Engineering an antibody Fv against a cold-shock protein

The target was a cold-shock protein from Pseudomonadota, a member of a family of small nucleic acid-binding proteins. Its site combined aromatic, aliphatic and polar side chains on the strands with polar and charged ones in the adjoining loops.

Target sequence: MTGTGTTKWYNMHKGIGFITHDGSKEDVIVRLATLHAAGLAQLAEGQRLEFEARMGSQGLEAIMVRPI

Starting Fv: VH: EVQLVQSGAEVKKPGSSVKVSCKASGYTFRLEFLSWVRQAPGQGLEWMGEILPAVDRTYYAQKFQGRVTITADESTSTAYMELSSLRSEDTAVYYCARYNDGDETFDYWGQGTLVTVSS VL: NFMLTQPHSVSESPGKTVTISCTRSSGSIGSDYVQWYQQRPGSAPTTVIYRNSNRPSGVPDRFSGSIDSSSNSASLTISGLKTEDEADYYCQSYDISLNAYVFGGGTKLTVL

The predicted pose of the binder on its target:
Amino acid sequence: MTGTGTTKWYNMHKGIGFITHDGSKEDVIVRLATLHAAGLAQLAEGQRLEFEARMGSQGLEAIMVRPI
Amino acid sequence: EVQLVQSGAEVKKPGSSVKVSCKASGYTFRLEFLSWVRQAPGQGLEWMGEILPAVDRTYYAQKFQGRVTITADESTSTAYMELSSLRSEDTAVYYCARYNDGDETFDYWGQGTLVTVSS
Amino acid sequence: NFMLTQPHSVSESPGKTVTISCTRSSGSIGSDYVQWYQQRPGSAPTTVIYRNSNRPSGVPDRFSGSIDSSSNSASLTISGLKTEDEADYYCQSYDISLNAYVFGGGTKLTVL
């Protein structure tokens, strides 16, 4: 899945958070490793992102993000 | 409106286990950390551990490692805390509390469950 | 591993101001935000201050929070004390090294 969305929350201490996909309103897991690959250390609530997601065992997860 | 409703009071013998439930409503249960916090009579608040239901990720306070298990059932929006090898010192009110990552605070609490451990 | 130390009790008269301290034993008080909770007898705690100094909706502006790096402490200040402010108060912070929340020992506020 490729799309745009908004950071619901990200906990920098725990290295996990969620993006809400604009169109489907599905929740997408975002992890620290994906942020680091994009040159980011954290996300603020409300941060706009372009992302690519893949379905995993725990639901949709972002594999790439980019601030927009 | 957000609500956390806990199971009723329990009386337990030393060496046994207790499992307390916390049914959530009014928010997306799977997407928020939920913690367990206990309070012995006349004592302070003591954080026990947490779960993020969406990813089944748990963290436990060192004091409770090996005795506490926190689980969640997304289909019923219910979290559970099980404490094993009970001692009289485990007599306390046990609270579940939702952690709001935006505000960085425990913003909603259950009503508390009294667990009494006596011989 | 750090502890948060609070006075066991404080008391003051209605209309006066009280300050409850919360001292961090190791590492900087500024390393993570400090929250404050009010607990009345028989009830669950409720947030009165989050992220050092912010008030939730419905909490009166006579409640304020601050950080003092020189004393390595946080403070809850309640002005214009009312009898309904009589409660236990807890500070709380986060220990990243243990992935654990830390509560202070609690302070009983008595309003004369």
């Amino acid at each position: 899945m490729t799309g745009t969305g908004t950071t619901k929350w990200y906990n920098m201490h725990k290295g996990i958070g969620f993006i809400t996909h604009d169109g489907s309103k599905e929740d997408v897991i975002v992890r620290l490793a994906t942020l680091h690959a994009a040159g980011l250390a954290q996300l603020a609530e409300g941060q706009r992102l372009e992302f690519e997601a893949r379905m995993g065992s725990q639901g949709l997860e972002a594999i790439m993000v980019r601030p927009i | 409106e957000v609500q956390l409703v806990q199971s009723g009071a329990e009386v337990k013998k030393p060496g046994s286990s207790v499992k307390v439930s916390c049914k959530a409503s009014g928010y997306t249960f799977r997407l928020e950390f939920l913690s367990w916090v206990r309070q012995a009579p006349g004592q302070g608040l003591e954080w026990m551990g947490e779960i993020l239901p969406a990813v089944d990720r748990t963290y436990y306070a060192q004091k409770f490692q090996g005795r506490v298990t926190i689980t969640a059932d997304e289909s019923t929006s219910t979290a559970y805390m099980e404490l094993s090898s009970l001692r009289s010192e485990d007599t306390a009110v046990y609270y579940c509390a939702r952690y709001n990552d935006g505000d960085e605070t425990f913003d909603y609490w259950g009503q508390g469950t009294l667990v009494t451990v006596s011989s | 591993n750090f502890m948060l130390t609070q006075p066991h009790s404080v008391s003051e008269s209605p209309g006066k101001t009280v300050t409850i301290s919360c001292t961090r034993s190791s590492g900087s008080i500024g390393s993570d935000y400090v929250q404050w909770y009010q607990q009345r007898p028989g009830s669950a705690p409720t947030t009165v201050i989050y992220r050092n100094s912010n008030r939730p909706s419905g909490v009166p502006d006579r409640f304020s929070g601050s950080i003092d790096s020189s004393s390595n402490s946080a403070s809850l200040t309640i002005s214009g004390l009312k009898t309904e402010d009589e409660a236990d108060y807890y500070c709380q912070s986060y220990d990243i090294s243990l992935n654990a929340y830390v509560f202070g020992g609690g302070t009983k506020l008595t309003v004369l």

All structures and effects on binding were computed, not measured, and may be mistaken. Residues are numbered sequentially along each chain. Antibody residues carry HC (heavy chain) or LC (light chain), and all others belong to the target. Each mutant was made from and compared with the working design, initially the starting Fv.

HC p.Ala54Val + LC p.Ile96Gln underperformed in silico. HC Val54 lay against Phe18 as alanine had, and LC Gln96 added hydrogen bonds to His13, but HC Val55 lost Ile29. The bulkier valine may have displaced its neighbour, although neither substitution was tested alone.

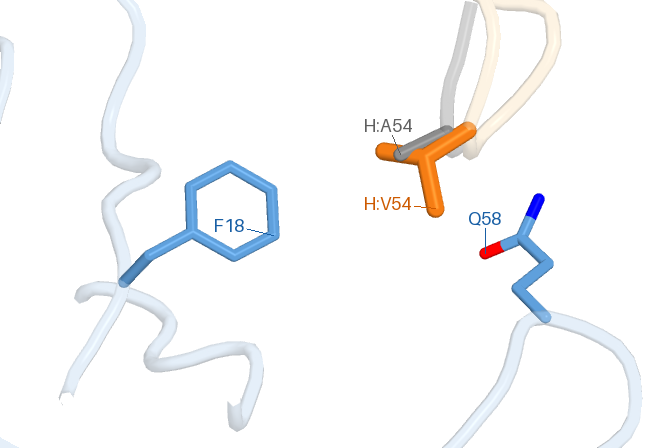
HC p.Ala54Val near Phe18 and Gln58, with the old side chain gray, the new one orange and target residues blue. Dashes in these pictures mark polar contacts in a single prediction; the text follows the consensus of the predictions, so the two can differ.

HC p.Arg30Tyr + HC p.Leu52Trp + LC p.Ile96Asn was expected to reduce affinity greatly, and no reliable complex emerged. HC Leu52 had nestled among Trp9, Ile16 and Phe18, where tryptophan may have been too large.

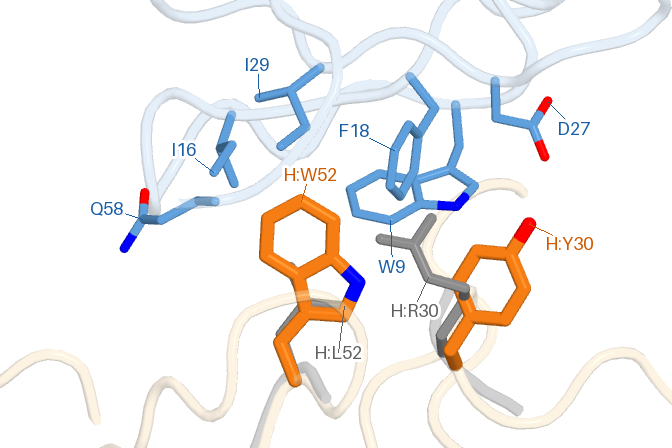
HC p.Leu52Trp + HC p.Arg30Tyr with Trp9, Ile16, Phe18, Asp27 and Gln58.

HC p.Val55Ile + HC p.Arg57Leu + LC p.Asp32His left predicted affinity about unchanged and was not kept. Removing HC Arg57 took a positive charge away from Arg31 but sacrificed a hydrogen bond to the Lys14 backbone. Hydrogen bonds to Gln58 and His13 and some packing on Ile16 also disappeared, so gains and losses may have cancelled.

> _TASK PROMPT_
Whenever the word "with" shows up in a line of the entries, copy that line.

> _RESPONSE TO THIS EXERCISE_
The target was a cold-shock protein from Pseudomonadota, a member of a family of small nucleic acid-binding proteins. Its site combined aromatic, aliphatic and polar side chains on the strands with polar and charged ones in the adjoining loops.
All structures and effects on binding were computed, not measured, and may be mistaken. Residues are numbered sequentially along each chain. Antibody residues carry HC (heavy chain) or LC (light chain), and all others belong to the target. Each mutant was made from and compared with the working design, initially the starting Fv.
HC p.Ala54Val near Phe18 and Gln58, with the old side chain gray, the new one orange and target residues blue. Dashes in these pictures mark polar contacts in a single prediction; the text follows the consensus of the predictions, so the two can differ.
HC p.Leu52Trp + HC p.Arg30Tyr with Trp9, Ile16, Phe18, Asp27 and Gln58.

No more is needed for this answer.